• WHAT THE TASK REQUIRES: Set down only these lines, exactly: the line containing "F107Y with target" and all lines through the end of the data below. Omit pictures.

== DATASET RECORDS ==

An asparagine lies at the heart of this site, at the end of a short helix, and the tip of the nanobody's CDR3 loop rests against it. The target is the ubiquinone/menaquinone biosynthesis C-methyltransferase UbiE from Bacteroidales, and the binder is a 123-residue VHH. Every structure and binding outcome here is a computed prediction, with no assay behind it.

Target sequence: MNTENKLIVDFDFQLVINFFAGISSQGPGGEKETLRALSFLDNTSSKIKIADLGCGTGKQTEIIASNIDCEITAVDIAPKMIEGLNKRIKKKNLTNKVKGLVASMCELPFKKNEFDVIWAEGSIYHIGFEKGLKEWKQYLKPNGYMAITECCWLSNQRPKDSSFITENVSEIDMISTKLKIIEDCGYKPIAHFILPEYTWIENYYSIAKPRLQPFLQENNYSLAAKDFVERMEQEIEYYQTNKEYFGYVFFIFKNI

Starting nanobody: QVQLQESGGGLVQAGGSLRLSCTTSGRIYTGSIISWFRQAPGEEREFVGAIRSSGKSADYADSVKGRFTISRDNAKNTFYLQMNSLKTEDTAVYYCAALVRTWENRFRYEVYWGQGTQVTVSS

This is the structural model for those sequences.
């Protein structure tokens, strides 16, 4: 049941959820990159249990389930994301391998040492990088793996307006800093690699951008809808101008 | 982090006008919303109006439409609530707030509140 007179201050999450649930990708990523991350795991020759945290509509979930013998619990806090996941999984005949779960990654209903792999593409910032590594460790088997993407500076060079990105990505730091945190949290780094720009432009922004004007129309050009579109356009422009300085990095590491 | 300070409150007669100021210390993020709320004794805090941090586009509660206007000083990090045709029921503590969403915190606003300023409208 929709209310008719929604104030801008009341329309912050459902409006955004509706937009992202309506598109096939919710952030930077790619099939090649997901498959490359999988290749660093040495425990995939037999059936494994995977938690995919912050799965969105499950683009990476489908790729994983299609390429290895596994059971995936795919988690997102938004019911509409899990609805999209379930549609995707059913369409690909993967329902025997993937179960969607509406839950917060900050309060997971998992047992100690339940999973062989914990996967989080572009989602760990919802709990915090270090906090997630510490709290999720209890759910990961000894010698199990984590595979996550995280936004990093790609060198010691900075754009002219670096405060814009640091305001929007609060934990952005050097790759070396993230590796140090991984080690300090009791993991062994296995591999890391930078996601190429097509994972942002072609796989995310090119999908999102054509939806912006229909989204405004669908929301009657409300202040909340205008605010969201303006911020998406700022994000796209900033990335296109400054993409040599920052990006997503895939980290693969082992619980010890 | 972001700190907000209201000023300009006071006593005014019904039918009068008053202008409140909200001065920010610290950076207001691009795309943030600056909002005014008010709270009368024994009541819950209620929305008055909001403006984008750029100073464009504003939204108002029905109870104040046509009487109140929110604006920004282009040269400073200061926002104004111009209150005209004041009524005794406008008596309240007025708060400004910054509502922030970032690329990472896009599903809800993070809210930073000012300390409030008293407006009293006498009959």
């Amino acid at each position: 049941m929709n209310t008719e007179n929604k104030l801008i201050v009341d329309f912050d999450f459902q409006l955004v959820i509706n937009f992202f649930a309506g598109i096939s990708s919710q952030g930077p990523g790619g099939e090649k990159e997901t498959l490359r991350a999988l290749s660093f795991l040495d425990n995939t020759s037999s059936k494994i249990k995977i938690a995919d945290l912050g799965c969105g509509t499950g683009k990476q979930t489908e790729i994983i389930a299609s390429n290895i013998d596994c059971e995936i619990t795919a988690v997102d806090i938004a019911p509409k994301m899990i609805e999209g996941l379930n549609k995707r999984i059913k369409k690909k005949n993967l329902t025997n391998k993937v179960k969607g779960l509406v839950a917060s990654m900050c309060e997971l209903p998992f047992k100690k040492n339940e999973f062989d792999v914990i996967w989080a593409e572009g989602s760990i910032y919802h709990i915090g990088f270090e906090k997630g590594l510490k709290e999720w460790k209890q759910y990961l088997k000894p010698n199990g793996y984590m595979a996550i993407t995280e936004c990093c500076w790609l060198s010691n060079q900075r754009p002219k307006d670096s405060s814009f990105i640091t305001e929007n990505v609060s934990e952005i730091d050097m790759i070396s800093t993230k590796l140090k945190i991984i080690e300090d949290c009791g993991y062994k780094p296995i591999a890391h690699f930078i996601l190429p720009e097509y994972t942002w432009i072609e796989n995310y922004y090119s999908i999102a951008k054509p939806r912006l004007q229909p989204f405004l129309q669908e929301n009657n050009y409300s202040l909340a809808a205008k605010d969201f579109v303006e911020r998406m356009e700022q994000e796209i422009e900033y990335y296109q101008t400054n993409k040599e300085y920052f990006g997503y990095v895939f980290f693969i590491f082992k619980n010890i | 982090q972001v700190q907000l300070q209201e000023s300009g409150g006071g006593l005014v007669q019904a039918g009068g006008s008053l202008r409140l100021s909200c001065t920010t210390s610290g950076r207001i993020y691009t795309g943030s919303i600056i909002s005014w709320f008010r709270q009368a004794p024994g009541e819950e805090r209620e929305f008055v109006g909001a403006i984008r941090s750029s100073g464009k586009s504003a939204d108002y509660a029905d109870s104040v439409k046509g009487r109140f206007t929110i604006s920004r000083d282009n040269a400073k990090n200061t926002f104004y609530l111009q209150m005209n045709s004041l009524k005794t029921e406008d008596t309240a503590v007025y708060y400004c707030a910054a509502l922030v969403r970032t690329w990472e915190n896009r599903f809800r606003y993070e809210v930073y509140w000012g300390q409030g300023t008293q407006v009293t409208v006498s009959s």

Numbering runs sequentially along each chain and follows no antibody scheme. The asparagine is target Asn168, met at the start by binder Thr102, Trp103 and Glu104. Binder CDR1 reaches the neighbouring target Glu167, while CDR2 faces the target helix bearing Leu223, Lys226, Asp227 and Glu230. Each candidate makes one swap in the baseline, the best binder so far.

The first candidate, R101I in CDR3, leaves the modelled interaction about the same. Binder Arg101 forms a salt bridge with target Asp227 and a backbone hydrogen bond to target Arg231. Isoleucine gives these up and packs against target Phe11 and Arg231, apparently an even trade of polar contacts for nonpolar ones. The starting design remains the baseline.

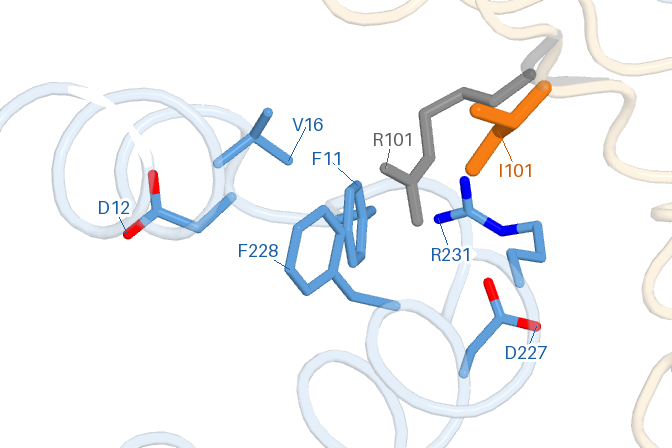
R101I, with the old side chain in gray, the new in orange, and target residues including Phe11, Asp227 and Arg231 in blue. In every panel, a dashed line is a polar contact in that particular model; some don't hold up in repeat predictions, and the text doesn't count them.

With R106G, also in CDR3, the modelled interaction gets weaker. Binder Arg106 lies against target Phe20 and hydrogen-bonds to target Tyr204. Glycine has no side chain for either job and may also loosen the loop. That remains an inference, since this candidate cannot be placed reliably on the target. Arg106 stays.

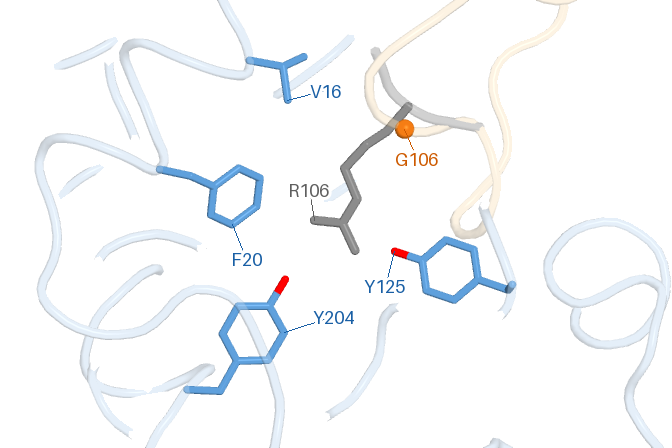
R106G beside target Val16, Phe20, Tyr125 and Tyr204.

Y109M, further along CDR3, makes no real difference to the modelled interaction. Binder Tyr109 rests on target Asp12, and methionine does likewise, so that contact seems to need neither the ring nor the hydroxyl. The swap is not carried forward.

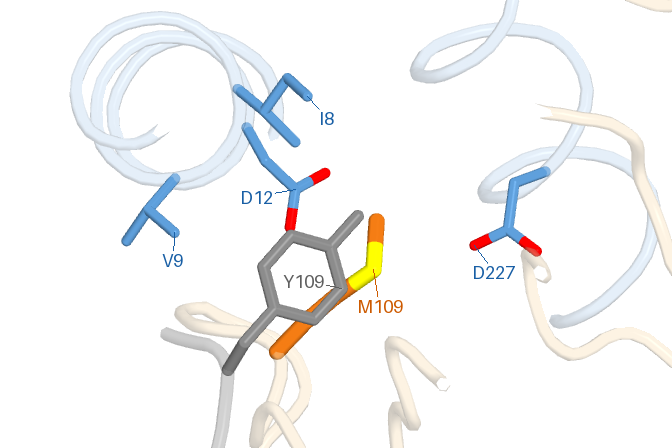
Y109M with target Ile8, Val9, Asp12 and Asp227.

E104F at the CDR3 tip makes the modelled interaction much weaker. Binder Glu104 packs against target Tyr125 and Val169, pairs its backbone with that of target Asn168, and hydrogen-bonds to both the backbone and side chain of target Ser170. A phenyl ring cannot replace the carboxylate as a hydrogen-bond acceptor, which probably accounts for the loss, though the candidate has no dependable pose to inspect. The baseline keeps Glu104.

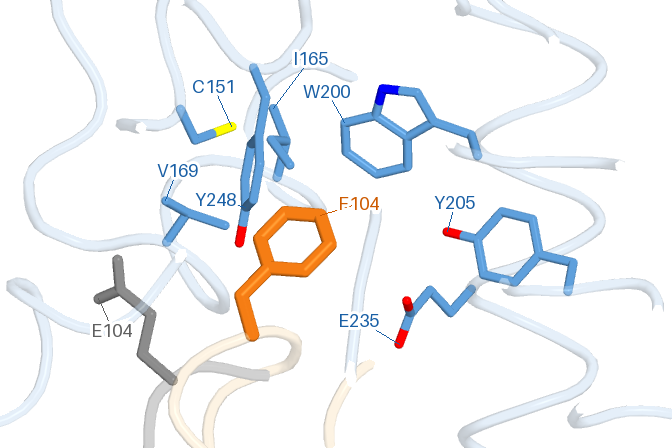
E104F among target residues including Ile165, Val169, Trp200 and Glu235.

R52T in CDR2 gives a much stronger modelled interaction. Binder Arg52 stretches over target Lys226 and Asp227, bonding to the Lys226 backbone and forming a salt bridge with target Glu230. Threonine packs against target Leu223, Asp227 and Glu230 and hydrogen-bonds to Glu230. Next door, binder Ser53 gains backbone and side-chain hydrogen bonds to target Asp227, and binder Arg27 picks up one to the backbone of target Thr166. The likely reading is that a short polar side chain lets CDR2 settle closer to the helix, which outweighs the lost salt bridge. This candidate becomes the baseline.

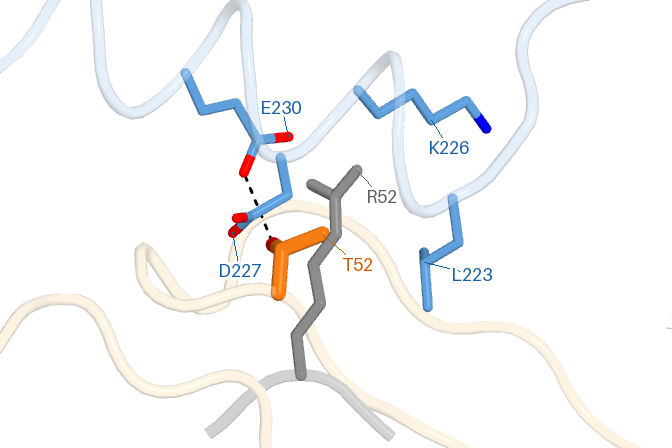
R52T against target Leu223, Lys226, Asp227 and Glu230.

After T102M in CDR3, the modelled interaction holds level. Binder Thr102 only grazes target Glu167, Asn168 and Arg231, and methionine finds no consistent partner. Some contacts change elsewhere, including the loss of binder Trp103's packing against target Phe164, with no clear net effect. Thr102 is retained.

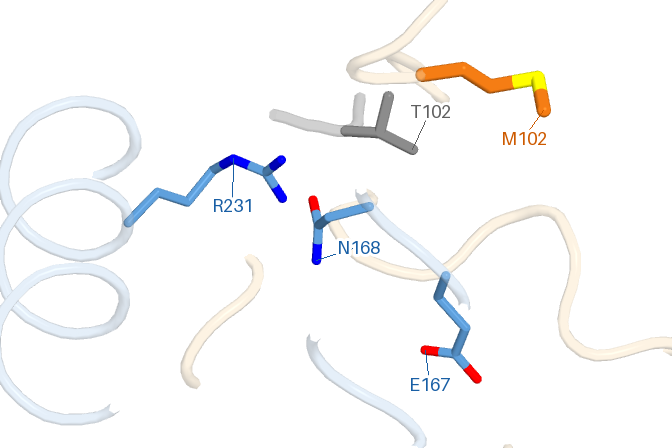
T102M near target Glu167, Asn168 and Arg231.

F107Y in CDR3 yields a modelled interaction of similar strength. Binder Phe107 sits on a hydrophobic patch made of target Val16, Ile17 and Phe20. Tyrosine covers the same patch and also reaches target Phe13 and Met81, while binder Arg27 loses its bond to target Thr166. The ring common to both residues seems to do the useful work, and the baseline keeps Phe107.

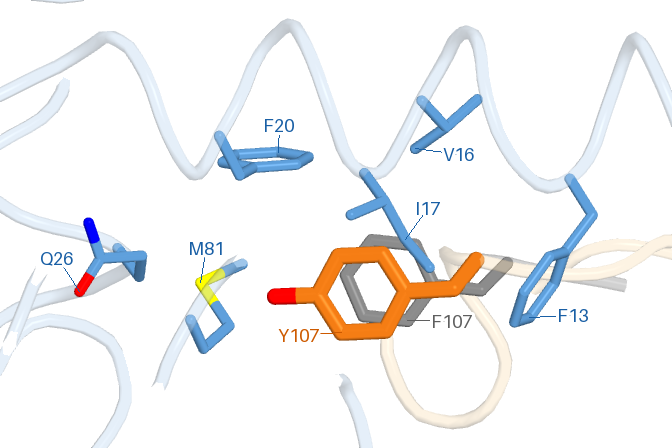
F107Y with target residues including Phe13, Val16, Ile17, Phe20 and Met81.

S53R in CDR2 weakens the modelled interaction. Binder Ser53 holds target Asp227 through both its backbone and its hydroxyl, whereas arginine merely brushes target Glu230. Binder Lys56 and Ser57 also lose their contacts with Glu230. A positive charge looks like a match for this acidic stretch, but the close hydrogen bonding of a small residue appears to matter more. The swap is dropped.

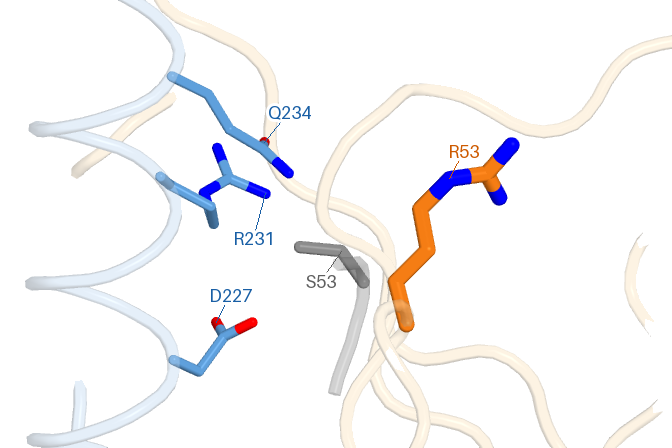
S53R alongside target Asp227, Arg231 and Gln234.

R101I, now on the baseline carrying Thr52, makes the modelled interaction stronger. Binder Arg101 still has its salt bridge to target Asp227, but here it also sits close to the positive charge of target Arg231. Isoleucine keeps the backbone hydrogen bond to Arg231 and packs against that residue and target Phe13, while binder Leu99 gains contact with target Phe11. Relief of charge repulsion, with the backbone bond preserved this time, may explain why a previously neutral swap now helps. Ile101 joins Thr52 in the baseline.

===

• SOLUTION FOR THIS EXERCISE:
F107Y with target residues including Phe13, Val16, Ile17, Phe20 and Met81.

S53R in CDR2 weakens the modelled interaction. Binder Ser53 holds target Asp227 through both its backbone and its hydroxyl, whereas arginine merely brushes target Glu230. Binder Lys56 and Ser57 also lose their contacts with Glu230. A positive charge looks like a match for this acidic stretch, but the close hydrogen bonding of a small residue appears to matter more. The swap is dropped.

S53R alongside target Asp227, Arg231 and Gln234.

R101I, now on the baseline carrying Thr52, makes the modelled interaction stronger. Binder Arg101 still has its salt bridge to target Asp227, but here it also sits close to the positive charge of target Arg231. Isoleucine keeps the backbone hydrogen bond to Arg231 and packs against that residue and target Phe13, while binder Leu99 gains contact with target Phe11. Relief of charge repulsion, with the backbone bond preserved this time, may explain why a previously neutral swap now helps. Ile101 joins Thr52 in the baseline.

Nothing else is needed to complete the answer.